Drawbacks include a learning curve for those not accustomed to similar tools and dependence on third-party data.
Takeaway:
BrightLocal is a fit for multi-location businesses looking to improve their rankings and online reputation but is limited if marketing needs extend beyond local optimization.
3. Yext
Yext is a digital knowledge management platform that focuses on helping businesses coordinate their online information across various directories, search engines, and other online channels.
Yext’s services are beneficial for businesses with complex online presence management needs. However, they do rely on third-party integrations, and there are control limitations with some online platforms.
The pricing model involves annual contracts, and the cost can increase based on the number of locations and services required.
Takeaway:
Yext is best for improving online visibility and driving more traffic to local pages and stores, but it can come with a learning curve and steep cost.
4. Audiense
Audiense is a social media management and audience intelligence platform. It offers features such as social listening, audience segmentation, influencer identification, and campaign optimization.
While it provides a significant value, it can be expensive. A few features are available in a free plan, but the pricing can go up to around $700 per month for audience intelligence or even more for enterprise-level services.
Takeaway:
Audiense is a good fit if you want to dig deep into audience data and create highly targeted campaigns. But you need to make use of it wisely to justify the investment.
5. Mention
Mention is a social listening tool that helps brands monitor the web, find relevant conversations, and analyze data across channels.

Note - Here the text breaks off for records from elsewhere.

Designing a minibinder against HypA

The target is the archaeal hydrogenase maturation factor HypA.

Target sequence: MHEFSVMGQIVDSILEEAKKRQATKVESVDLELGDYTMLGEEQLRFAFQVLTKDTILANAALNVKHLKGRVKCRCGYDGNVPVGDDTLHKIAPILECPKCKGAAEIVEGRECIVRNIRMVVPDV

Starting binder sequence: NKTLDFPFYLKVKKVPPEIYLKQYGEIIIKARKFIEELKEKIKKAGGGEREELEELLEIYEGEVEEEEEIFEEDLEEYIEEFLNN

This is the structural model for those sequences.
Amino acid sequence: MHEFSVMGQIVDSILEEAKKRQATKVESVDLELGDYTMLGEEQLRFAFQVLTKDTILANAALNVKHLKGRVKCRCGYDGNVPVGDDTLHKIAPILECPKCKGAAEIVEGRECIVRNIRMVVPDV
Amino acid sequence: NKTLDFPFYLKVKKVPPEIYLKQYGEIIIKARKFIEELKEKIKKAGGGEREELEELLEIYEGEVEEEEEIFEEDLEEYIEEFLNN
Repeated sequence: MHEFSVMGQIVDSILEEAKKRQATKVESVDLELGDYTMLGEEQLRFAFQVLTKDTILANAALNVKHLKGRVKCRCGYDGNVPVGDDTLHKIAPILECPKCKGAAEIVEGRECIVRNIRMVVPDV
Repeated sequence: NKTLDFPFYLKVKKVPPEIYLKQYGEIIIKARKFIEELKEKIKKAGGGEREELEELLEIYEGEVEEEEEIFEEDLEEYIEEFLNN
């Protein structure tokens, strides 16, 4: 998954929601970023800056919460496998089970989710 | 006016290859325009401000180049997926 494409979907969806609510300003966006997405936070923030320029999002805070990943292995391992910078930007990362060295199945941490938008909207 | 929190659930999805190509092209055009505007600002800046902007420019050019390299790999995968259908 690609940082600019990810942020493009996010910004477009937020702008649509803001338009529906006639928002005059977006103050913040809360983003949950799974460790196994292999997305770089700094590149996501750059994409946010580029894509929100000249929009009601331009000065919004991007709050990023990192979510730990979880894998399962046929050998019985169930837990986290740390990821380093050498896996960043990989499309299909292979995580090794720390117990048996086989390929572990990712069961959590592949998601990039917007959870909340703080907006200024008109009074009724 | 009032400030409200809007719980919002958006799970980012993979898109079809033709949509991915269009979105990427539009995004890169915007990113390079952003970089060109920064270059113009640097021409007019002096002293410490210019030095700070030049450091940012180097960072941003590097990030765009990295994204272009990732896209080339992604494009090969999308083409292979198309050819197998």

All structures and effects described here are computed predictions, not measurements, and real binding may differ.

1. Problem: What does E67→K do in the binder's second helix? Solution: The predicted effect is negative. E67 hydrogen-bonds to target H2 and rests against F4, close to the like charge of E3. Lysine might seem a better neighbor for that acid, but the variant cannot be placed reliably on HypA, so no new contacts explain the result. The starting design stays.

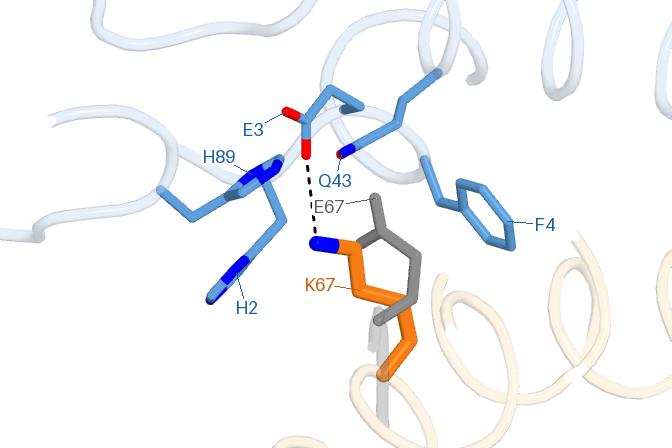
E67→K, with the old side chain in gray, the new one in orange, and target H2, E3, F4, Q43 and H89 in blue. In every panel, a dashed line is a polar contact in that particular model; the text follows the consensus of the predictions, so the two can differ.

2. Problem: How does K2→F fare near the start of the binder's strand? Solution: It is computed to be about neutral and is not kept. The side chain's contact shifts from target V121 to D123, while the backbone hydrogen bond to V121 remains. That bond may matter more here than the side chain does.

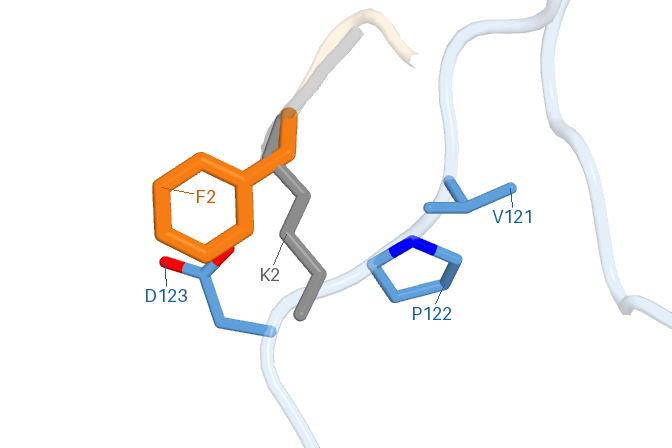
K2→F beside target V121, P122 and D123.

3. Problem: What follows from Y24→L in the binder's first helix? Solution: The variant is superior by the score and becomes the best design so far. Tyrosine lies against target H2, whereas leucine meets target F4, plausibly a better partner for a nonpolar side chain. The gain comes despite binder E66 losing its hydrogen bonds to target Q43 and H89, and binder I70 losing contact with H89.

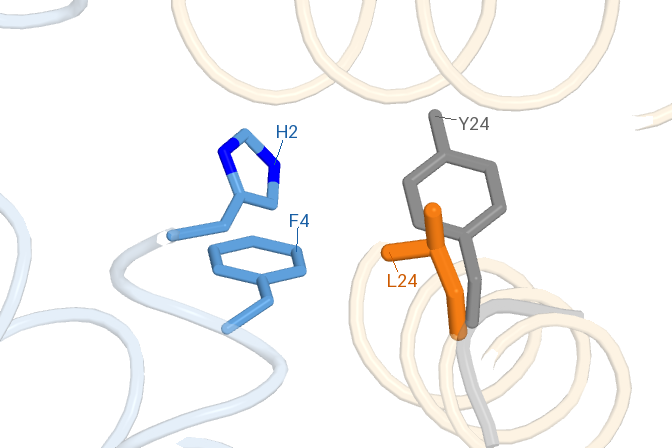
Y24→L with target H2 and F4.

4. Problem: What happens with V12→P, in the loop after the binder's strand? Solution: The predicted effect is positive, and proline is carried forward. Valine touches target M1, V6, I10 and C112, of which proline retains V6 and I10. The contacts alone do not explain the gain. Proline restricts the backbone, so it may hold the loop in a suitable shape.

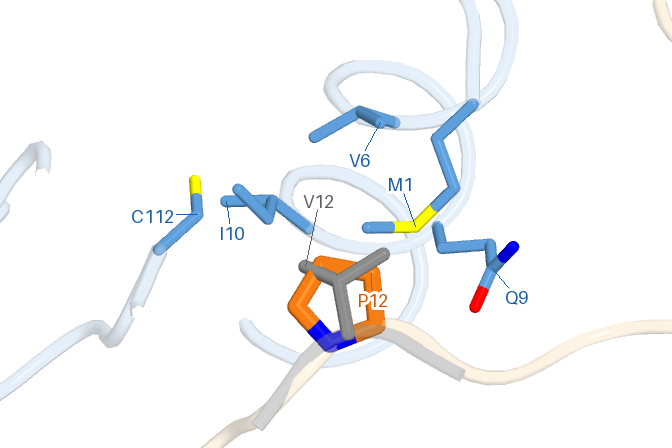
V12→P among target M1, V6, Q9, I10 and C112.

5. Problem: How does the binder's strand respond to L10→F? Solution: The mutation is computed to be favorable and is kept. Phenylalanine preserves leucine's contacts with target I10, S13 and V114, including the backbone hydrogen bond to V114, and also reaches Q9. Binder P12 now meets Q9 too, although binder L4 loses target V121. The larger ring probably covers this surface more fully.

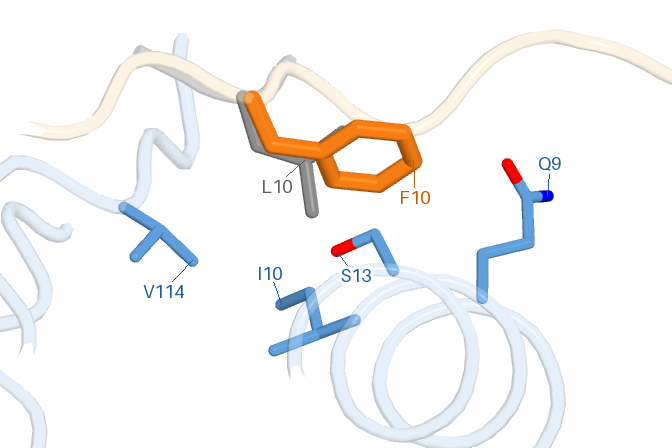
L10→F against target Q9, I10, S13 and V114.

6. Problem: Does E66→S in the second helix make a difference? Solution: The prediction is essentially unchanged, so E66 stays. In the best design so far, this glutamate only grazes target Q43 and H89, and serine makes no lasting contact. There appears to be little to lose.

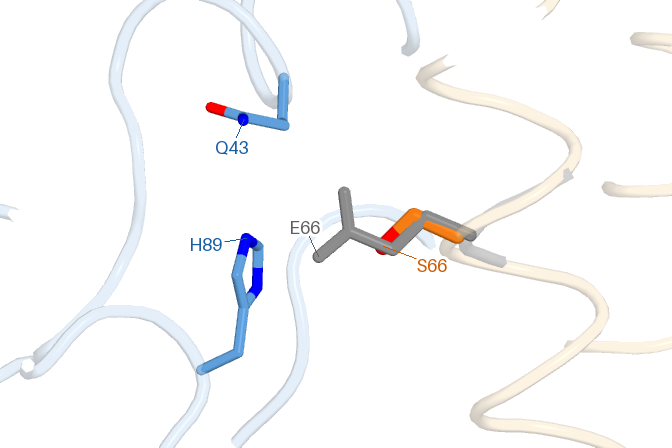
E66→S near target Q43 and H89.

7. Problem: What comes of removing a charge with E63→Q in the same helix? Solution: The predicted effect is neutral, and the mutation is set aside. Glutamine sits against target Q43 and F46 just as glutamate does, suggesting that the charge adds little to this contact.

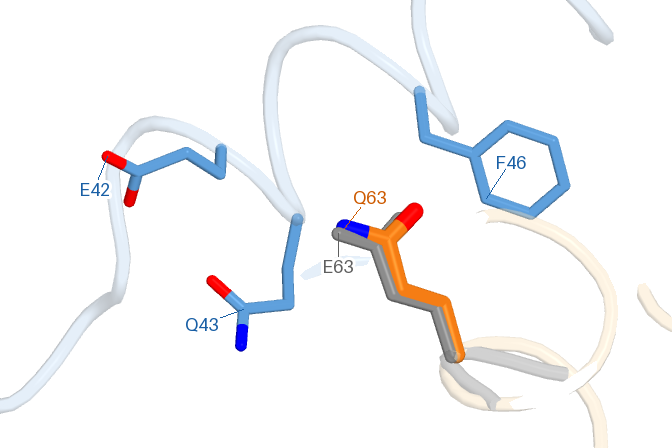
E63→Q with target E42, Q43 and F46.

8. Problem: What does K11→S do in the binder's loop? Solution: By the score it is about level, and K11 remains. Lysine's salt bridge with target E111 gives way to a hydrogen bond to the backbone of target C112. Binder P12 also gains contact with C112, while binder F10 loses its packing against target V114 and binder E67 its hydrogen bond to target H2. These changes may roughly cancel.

While many users are happy with the intuitive platform and its ease of use, some complain about missing critical alerts and the quality of support.
The pricing starts at $41 for small businesses, but it’s limited. For multiple-location businesses, a $149 plan is more fitted, or a custom corporate offer is available upon request.
Takeaway:
Mention is best for social and media monitoring, but make sure you set up all alerts correctly and that they meet your support requirements, especially if managing a more complex project.
Wrap up
Managing a multi-location business is challenging and you can’t map it out alone. Follow the steps in this article and you’ll be on the right track to a successful marketing strategy, with plenty of tools and examples to empower your team to bond with local communities.